A recent national survey by the Education Week Research Center found that at least 25 percent of high school students reported fatigue, difficulty concentrating, feeling isolated from classmates and not finishing schoolwork. Distractions caused by pandemic-related anxieties, worries and fears plagued 21 percent of the students, the survey found.
During a recent remote presentation to the community, a section of the plan presented by Strategic Planning Committee member Erika Baluk-Shepardson, one of four district parents on the 15-member group, emphasized that “it will be critical to continue identifying and addressing mental health challenges triggered or intensified by the pandemic.”
“A culturally responsive, safe and supportive learning environment is essential to positive student outcomes,” she stated. It’s crucial to “de-stigmatize” mental health concerns, going beyond social/emotional curriculum by using licensed mental health professionals as staff and partners, she added.
“It involves open dialogues and partnerships with families on how to best support students in the school learning environment,” Baluk-Shepardson pointed out, as well as in their homes and the community.
The action steps of the strategic plan call for improved access to mental health support, “moving it from a place of stigma to a core component of student well-being,” she explained. “The educational outcomes and learning environment of all Lenox public school students will be enhanced both in the larger school climate and in the individual outcomes of behavior and emotional well-being.”
Stepped-up student resiliency directly will impact academic progress, the plan states. Action steps recommended in the plan would be up to administration leadership, with feedback from school adjustment counselors and the director of student services.

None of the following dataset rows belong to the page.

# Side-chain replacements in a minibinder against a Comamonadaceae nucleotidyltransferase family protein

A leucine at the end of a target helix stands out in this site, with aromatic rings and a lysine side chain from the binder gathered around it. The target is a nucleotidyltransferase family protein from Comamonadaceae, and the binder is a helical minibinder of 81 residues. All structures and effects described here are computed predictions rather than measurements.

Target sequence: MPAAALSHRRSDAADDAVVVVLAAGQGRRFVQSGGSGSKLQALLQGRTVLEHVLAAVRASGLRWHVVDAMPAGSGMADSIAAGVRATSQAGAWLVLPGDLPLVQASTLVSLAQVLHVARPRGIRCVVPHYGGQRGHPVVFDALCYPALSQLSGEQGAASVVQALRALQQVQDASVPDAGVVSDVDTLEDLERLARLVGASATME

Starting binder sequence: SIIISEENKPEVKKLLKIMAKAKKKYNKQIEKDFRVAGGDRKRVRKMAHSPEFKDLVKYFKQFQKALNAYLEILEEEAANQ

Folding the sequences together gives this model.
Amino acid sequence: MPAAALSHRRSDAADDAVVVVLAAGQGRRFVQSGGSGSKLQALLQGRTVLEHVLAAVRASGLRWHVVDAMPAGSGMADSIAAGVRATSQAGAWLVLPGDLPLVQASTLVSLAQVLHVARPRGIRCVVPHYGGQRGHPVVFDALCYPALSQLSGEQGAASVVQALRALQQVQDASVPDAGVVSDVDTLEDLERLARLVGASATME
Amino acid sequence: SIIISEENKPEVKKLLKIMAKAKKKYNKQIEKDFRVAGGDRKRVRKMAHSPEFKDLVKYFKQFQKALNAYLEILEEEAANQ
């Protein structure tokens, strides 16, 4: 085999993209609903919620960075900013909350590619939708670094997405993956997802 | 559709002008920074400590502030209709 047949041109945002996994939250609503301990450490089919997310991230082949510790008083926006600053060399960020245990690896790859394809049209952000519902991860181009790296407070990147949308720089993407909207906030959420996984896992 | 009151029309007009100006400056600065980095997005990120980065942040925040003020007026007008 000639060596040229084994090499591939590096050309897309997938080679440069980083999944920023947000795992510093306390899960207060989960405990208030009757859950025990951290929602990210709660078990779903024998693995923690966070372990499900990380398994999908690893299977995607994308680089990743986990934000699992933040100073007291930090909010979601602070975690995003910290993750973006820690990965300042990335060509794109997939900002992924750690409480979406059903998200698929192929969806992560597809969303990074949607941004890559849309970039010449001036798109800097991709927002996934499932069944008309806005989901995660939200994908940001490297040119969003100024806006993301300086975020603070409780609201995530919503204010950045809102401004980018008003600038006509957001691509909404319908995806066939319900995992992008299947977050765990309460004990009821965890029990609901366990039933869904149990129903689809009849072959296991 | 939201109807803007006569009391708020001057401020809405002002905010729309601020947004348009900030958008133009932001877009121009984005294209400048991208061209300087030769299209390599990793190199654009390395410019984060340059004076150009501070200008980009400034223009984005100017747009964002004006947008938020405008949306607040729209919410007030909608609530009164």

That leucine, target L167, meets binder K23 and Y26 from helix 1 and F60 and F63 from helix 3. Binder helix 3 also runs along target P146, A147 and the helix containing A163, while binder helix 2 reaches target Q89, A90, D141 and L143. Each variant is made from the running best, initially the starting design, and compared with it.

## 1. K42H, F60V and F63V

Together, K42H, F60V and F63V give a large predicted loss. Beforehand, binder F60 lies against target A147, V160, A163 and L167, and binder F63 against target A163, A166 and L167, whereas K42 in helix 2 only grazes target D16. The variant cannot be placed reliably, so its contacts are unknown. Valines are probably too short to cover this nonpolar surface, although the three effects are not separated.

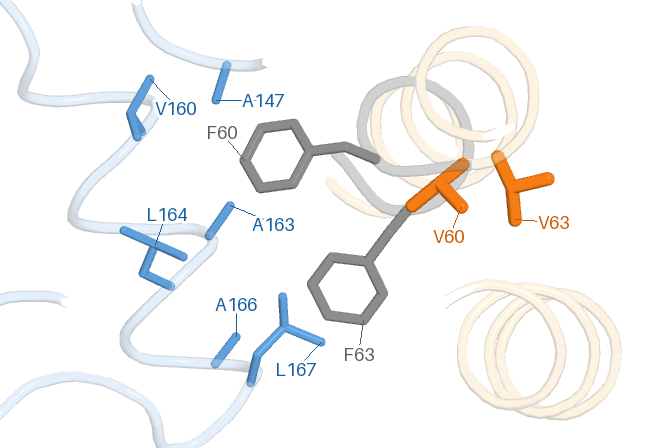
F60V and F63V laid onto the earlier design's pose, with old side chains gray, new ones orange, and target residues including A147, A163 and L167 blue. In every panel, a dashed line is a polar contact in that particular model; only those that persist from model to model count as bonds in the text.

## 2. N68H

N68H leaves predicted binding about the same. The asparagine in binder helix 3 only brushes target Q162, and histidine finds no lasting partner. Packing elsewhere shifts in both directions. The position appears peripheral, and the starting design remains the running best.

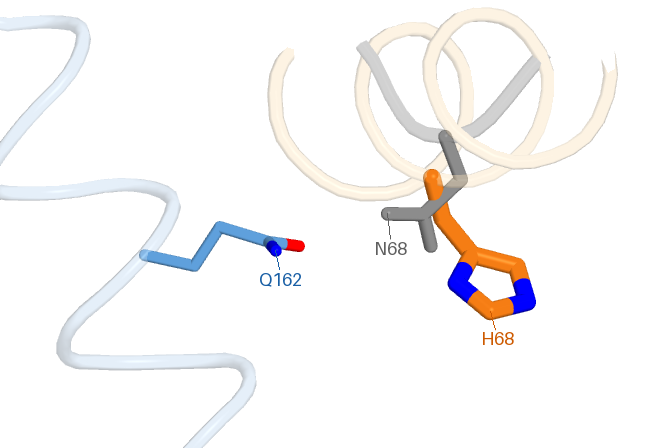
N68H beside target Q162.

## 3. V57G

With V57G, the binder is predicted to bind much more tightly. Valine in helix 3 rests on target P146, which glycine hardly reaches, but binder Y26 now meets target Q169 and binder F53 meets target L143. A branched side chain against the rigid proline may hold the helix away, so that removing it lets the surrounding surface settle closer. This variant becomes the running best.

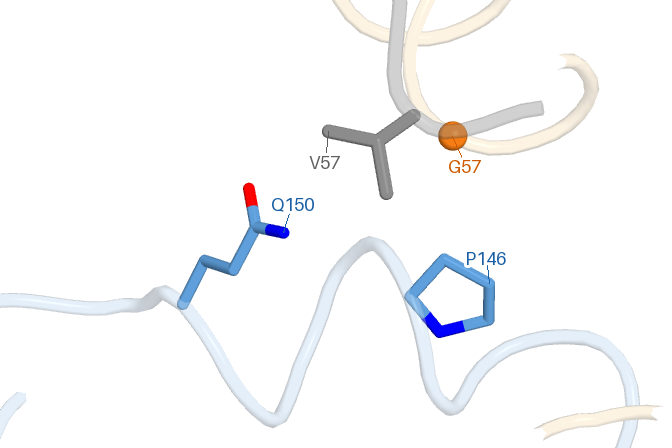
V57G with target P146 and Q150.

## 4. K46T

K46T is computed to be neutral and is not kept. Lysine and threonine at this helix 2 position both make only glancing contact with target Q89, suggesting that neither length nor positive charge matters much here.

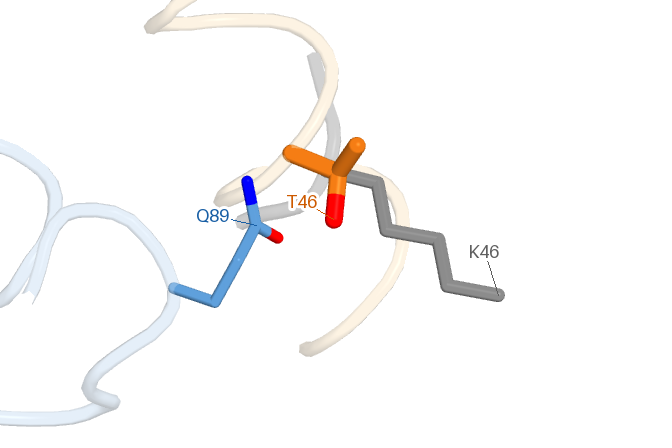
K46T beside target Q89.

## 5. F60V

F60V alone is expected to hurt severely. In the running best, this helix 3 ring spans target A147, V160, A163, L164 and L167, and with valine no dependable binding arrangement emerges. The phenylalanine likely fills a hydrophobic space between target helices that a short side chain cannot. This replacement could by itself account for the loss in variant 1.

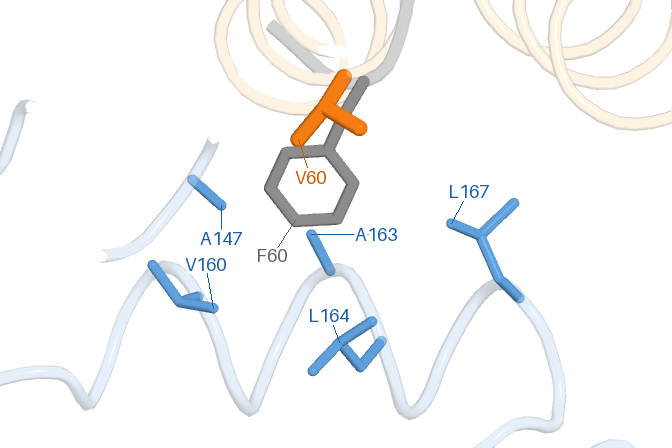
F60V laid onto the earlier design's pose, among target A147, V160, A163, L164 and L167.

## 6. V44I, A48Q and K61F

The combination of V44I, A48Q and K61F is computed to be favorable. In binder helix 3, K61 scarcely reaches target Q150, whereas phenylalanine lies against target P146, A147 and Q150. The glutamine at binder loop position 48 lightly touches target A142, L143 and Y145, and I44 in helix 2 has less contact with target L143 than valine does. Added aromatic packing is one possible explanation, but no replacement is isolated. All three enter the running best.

“Addressing mental health at Lenox Public Schools involves a continued willingness to ask questions, listen for answers and collaborate on solutions,” Baluk-Shepardson concluded.
Student advocates from Lenox Memorial Middle and High School attended one of the strategic planning meetings to offer their insights for the mental health section of the report. Current practices in the school district, a community survey, and the state Education Department’s guidance and standards also were included in the plan.
Baluk-Shepardson is a state-licensed mental health counselor and is certified by the Department of Elementary and Secondary Education as a school adjustment counselor.
According to Robert Vaughan, chairman of the School Committee and the Strategic Study Committee, her presentation on mental health is among the top four crucial priorities for the 2021-22 school year and beyond, along with curriculum instruction, inclusivity and improvements of facilities.
“Those will rise to the highest level of priority moving forward,” he said.
Presenting the academic curriculum section of the study, Peter Starenko, social studies faculty member at the middle and high school, stressed that “in the next five years and beyond, fostering and enhancing a rigorous, adaptable, inclusive and innovative curriculum in all subject areas, supported by the highest level of instruction, is at the heart of providing for the most important goal of our district, to educate each student academically, intellectually, socially and emotionally.”
Achieving that goal, Starenko noted, depends upon “safe and comfortable surroundings, response to individual student needs at each grade level, being grounded in the district’s core values, beliefs and learning expectations, and flourishing in a collaborative atmosphere at all levels of the district.”
Also necessary: “Directed and relevant professional development programs that address, deepen and inform the needs of students and teachers alike, and exceptional classroom spaces, materials and technologies, all within classrooms of limited numbers of students,” he said.
The district’s strategic plan “responds to the needs of all students and prepares them equally in their choices after high school to pursue careers, postsecondary education, the military or service,” Starenko said, “and ensures that the arts in all their forms, from woodworking to fine arts to CAD [computer-aided design], music and the drama program remain central to the identity of our schools.”
Strategic Study Subcommittee member Kim Davis, a district parent, cited the importance of reviewing homework policies, adequacy of rest, play and outside time for students, engagement of advanced students at the elementary level, and school start times “to maximize student engagement and contentment.”
Vaughan acknowledged that COVID-19 was responsible for a delay in completing the strategic study, originally planned for release before the 2020-21 school year. He pointed to summer opportunities for students to close learning gaps, as well as potential enrichment opportunities, with details to be announced soon.
Vaughan commented that the district’s incoming superintendent, Marc J. Gosselin Jr., has a strong background in diversity, equity and inclusion after serving as an administrator in a 13,000-student suburban Philadelphia district.
“We’re confident we’ll have some leadership that will help support many of the goals we have,” Vaughan said.